Только бы не умереть…
Она молилась. Она ли? Нет, это голос Виолетты, ее страстная, горестная мольба. Но Виолетта — это она. Она… А вот и боль, вернулась снова. Еще более мучительная! Краешком сознания, еще остававшимся свободным от этой безжалостной боли, как и всегда в самые страшные мгновения, она пыталась зацепиться за какое-то светлое воспоминание, чтоб оно помогло, спасло ее. Пыталась, призывала. Хоть какое-то воспоминание… И перед глазами встала бескрайняя плантация роз. Тенистая аллея, усаженная старыми шелковицами, золотой дождь солнечных лучей, обрушившийся на густую темную листву. Черная лакированная машина, легко скользящая по пустынному бульвару. И белое торжественное сооружение Триумфальной арки. А вот и коляска доамны Бети Гликман, вырвавшаяся на большой скорости с улицы Гоголя. Она сама, чудище из чудищ! «Ах! Когти опять впиваются мне в горло! Задыхаюсь! Уберите руки с шеи!»
Но никто не слышал этот ужасный крик, исходивший из глубин ее исстрадавшегося сердца. Уборная была заполнена чужими, незнакомыми людьми. Они взволнованно перешептываются, и сквозь этот шепот снова пробивается еле слышный — как легкое дуновение, как дыхание сна — голос Виолетты:
Про-о-ощайте, вы-ы-ы, на-а-адежды, вы, на-адежды, и ме-е-е-ечтанья.
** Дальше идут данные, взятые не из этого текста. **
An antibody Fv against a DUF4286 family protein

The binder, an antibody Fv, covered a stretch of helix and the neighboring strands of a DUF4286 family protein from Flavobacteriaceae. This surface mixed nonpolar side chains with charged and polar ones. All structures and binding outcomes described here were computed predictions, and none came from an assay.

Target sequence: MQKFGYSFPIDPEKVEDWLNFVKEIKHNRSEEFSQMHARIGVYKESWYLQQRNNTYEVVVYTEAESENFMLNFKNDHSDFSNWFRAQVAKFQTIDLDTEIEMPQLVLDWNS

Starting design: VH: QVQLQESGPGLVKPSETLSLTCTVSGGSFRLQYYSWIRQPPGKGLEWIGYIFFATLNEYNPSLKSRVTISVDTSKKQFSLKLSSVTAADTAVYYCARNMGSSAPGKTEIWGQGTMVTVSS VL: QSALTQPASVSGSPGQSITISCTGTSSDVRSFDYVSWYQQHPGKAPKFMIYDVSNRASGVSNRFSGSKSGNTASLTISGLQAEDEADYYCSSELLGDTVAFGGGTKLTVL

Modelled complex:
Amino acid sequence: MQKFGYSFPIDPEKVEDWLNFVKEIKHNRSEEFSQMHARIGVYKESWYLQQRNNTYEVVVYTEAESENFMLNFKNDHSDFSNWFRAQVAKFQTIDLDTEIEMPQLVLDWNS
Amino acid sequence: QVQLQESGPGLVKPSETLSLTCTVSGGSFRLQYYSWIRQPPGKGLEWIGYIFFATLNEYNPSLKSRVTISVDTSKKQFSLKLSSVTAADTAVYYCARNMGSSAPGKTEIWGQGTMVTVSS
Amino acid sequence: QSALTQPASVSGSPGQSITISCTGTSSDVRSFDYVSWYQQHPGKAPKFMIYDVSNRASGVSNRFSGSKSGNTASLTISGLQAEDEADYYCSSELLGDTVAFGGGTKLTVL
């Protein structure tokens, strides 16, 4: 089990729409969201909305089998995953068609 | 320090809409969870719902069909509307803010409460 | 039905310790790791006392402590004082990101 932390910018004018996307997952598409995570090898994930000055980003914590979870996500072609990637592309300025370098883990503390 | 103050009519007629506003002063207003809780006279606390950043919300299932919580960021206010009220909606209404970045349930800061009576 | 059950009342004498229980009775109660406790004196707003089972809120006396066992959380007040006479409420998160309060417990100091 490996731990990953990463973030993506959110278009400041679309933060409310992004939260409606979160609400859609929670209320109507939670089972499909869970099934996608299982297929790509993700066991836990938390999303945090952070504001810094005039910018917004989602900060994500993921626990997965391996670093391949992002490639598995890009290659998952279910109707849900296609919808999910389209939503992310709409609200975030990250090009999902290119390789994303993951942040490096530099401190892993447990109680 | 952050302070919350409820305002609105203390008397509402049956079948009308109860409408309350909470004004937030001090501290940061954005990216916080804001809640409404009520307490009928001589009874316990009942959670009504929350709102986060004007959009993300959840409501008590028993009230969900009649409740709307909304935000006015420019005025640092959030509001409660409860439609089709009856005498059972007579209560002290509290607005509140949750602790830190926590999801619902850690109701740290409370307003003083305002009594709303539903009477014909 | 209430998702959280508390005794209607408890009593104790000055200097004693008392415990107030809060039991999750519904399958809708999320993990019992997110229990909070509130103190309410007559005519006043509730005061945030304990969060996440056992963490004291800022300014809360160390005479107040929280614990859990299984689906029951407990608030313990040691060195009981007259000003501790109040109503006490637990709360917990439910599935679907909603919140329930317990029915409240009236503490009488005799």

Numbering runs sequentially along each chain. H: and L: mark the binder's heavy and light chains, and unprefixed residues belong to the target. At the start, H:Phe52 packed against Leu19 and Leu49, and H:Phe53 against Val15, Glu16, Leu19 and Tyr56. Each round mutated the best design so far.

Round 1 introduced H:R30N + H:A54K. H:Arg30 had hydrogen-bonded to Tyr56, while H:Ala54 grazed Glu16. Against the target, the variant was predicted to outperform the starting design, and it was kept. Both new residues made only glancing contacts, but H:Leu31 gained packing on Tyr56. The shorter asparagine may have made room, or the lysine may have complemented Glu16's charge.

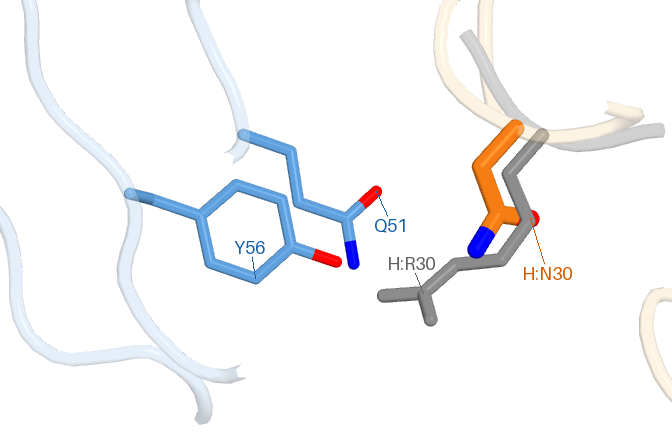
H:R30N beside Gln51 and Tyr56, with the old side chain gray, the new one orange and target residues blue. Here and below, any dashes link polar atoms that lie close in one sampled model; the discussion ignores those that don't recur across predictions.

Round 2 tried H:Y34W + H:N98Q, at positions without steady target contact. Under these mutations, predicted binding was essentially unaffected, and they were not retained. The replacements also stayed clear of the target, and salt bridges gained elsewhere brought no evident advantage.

Ах, все уже ми-и-и-иновало, все ми-и-и-иновало, и нее вернется…А потом сквозь весь этот шепот, сквозь голос несчастной Виолетты прорвалась бурная, неукротимая гроза «Dies irae». Звучание хора постепенно менялось, и теперь уже десятки женских голосов, уносясь все дальше, в бесконечность, пели «Agnus Dei», бессмертную тему «Реквиема» Верди.
Прошел еще год, год беспощадных пыток и мучений, пока безжалостная болезнь не оборвала их и на душу той, что была Марией, снизошел покой. Ей едва исполнилось тридцать девять лет.